What you need to do: There is one span to output from the data below: the lines starting at the line with "The target is" and ending at the line with "Here is the". Output it exactly, ends included, nothing more.

Input material:
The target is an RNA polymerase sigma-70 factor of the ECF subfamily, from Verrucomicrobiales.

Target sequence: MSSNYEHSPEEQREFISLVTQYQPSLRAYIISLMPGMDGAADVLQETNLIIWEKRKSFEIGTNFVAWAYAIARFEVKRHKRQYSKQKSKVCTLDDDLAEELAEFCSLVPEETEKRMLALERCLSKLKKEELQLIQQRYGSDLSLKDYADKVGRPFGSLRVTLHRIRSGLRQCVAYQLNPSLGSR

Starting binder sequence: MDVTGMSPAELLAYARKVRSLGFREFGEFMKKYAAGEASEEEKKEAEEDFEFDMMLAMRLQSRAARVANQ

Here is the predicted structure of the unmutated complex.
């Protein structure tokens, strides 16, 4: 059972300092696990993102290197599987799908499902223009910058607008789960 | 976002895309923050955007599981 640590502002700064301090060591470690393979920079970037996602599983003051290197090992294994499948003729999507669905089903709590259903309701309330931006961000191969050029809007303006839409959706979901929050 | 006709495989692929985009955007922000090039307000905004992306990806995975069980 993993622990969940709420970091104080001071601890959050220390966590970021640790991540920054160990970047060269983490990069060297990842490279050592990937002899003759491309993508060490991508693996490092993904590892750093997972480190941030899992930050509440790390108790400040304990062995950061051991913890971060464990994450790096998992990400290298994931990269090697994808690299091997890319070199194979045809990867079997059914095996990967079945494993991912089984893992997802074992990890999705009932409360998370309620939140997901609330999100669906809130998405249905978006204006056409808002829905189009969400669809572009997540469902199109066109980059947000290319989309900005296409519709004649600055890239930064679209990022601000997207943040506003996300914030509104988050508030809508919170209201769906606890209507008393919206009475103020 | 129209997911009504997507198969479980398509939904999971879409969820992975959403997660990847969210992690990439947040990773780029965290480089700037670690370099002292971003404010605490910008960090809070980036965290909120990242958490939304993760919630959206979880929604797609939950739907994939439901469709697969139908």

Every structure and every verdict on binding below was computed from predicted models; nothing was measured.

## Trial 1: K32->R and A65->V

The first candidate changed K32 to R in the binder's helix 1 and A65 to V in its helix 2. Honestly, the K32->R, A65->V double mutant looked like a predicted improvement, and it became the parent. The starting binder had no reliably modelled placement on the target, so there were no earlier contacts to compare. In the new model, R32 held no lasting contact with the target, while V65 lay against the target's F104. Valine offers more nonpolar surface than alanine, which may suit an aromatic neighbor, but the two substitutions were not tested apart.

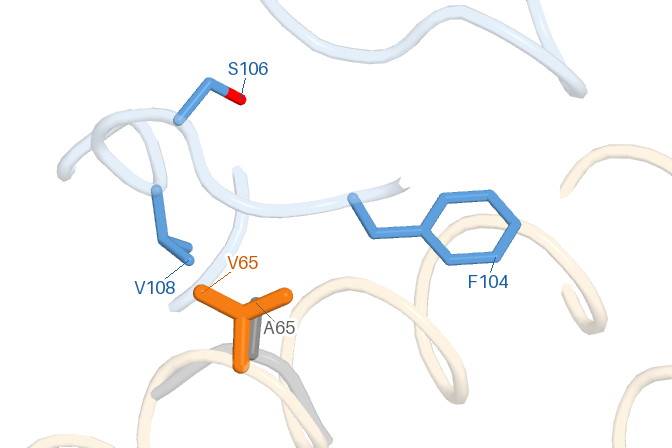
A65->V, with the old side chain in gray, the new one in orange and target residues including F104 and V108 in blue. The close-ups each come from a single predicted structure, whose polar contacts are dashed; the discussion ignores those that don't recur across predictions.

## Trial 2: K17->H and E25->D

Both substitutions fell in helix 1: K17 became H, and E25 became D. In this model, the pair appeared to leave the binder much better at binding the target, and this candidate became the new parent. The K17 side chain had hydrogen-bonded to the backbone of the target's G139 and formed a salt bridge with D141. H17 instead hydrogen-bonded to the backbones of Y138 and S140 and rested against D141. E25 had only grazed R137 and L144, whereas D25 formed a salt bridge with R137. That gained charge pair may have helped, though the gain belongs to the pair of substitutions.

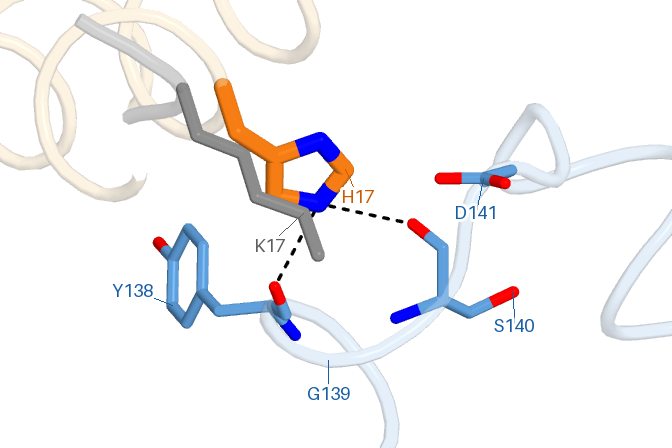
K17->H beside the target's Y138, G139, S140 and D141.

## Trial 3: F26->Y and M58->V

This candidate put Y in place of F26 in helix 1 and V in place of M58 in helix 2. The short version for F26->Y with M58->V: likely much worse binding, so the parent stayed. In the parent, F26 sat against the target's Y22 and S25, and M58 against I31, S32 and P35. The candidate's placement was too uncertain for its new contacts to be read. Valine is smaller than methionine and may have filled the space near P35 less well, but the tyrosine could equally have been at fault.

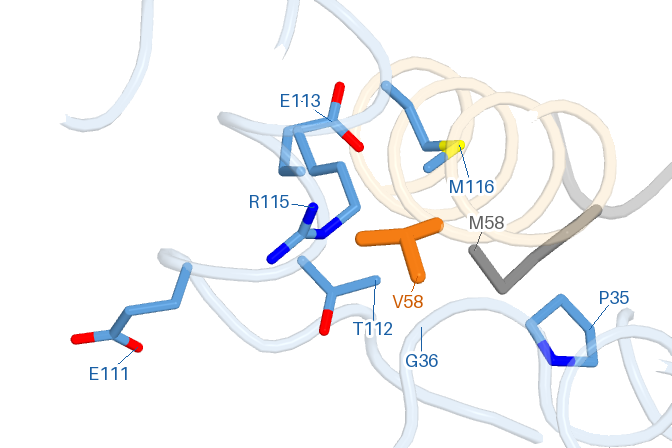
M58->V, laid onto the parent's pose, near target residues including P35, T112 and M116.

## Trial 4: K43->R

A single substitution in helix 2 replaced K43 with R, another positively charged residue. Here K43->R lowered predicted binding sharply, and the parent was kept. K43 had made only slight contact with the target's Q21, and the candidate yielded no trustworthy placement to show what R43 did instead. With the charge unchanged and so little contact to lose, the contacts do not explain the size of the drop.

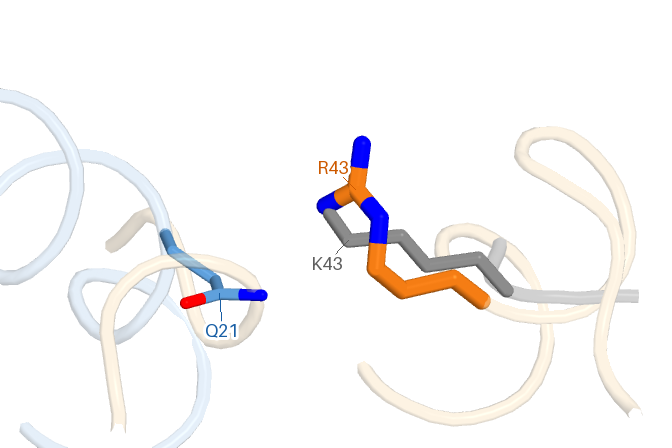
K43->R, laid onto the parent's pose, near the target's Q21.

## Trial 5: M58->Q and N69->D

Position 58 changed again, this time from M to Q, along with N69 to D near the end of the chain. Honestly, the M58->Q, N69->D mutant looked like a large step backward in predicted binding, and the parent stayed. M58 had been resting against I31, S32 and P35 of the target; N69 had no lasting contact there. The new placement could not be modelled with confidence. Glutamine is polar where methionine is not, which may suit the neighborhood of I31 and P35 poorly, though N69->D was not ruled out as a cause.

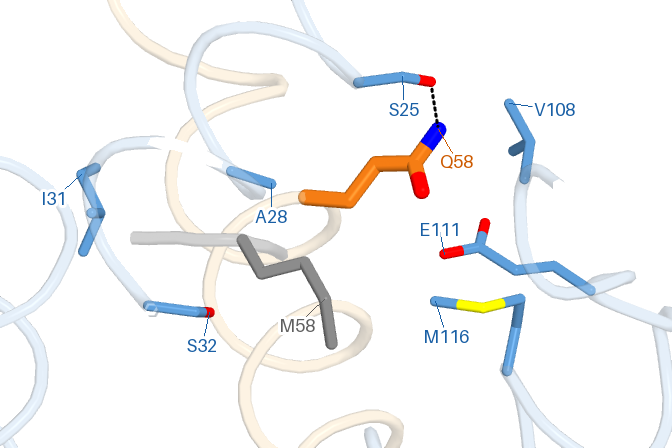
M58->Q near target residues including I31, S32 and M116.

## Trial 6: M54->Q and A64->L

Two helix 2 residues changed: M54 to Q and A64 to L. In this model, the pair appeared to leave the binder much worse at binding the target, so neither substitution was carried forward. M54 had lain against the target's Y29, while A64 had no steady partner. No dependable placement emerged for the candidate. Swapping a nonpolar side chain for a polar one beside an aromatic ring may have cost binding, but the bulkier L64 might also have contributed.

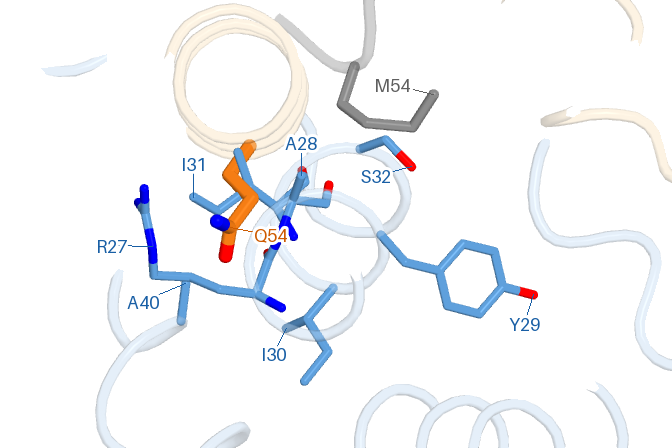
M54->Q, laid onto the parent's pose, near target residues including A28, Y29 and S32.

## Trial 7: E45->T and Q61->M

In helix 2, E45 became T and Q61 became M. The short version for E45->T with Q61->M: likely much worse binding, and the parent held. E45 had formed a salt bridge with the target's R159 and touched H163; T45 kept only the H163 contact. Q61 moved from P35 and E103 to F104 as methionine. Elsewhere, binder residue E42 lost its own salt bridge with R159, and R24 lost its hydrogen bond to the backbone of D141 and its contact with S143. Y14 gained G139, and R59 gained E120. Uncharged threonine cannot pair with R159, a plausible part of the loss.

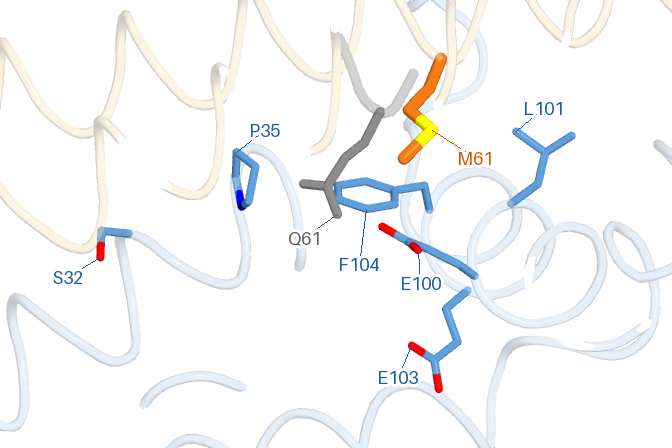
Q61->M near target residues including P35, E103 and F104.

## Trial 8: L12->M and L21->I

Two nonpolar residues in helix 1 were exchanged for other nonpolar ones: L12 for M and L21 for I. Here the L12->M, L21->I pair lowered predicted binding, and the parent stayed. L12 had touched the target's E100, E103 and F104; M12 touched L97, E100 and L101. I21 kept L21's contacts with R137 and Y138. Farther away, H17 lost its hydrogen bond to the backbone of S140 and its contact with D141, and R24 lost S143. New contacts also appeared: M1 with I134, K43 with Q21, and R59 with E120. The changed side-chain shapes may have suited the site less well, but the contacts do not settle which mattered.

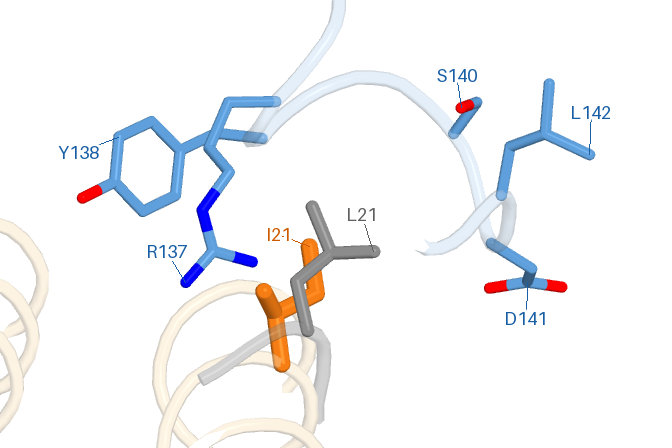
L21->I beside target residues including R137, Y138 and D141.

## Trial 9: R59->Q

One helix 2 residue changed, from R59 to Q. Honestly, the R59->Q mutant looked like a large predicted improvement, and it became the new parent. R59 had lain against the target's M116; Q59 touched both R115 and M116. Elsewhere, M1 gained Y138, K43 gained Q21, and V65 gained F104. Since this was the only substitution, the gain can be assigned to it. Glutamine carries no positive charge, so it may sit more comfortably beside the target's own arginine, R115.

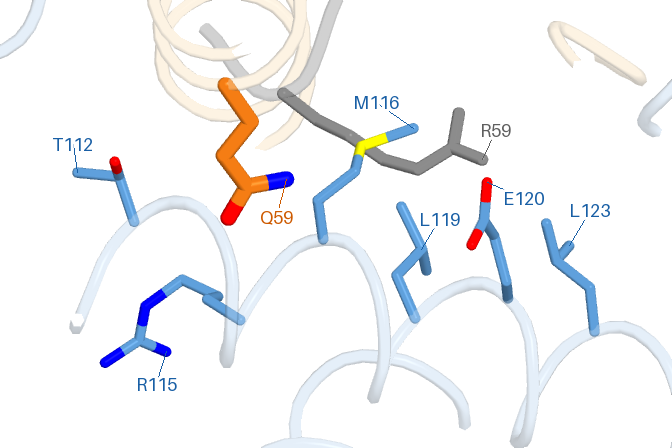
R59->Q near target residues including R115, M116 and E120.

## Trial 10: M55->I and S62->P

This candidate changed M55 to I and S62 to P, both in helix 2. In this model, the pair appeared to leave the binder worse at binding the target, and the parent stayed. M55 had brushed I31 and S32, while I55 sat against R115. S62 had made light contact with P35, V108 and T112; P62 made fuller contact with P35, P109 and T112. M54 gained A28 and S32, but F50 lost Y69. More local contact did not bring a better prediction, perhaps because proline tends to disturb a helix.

==

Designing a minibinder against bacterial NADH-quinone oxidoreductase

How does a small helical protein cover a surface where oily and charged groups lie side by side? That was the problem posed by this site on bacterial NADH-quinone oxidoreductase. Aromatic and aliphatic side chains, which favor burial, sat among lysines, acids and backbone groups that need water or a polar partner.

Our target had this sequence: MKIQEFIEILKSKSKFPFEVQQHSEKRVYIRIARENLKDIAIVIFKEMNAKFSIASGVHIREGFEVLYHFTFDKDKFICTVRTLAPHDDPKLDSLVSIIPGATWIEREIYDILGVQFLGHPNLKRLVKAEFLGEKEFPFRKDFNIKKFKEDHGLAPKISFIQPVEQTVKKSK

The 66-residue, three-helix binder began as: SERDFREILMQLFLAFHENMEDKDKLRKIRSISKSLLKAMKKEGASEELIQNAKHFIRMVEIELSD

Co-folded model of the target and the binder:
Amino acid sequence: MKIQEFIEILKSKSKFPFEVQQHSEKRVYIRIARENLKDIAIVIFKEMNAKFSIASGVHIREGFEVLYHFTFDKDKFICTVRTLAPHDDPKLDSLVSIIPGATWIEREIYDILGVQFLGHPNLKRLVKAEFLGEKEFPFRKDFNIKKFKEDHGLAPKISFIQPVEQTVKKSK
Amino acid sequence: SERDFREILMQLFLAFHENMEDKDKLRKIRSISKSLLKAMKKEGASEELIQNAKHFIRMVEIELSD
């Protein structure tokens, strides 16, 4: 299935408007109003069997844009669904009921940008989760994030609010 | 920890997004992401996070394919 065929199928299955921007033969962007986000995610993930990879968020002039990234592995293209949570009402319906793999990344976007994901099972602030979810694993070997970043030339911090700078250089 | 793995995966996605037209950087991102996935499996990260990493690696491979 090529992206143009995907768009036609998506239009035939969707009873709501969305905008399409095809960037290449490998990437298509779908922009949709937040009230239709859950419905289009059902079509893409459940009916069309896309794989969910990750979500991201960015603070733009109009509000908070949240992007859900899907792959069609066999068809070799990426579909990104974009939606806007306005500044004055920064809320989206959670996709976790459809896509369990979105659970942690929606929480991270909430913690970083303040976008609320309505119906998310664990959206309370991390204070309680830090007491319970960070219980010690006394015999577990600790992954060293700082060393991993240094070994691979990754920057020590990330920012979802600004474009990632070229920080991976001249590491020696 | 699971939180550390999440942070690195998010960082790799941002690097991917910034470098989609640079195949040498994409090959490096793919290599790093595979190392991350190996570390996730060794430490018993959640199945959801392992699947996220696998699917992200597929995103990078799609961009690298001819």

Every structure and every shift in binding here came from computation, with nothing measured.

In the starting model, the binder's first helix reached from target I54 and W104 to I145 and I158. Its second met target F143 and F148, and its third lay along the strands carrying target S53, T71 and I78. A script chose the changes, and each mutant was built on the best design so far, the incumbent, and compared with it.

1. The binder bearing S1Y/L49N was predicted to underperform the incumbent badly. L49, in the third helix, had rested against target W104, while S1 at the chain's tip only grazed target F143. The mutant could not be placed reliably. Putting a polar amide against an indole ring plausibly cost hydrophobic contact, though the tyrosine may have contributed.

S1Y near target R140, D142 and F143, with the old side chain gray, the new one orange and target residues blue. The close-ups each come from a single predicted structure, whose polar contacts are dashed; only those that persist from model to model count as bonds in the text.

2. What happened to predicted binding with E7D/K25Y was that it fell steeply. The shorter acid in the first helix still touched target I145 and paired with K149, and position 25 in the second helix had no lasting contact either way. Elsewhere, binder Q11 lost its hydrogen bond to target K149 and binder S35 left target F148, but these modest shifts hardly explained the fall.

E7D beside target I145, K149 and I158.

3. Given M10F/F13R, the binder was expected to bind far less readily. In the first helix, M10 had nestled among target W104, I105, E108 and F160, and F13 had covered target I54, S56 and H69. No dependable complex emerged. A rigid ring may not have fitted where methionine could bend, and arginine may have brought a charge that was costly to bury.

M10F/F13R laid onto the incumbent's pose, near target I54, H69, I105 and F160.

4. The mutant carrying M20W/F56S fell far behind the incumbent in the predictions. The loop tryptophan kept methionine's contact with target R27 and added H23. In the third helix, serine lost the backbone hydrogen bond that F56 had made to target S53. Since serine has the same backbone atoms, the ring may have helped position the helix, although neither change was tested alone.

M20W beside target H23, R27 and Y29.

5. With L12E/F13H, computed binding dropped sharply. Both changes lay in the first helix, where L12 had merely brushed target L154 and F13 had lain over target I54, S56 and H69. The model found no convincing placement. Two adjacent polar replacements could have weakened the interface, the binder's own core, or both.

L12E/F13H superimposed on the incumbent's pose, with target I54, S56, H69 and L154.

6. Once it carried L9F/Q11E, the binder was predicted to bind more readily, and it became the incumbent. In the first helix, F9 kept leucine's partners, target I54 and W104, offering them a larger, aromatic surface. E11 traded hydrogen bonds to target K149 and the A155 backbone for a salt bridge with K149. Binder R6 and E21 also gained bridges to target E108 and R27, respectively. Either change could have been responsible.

Solved problem:
The target is an RNA polymerase sigma-70 factor of the ECF subfamily, from Verrucomicrobiales.

Target sequence: MSSNYEHSPEEQREFISLVTQYQPSLRAYIISLMPGMDGAADVLQETNLIIWEKRKSFEIGTNFVAWAYAIARFEVKRHKRQYSKQKSKVCTLDDDLAEELAEFCSLVPEETEKRMLALERCLSKLKKEELQLIQQRYGSDLSLKDYADKVGRPFGSLRVTLHRIRSGLRQCVAYQLNPSLGSR

Starting binder sequence: MDVTGMSPAELLAYARKVRSLGFREFGEFMKKYAAGEASEEEKKEAEEDFEFDMMLAMRLQSRAARVANQ

Here is the predicted structure of the unmutated complex.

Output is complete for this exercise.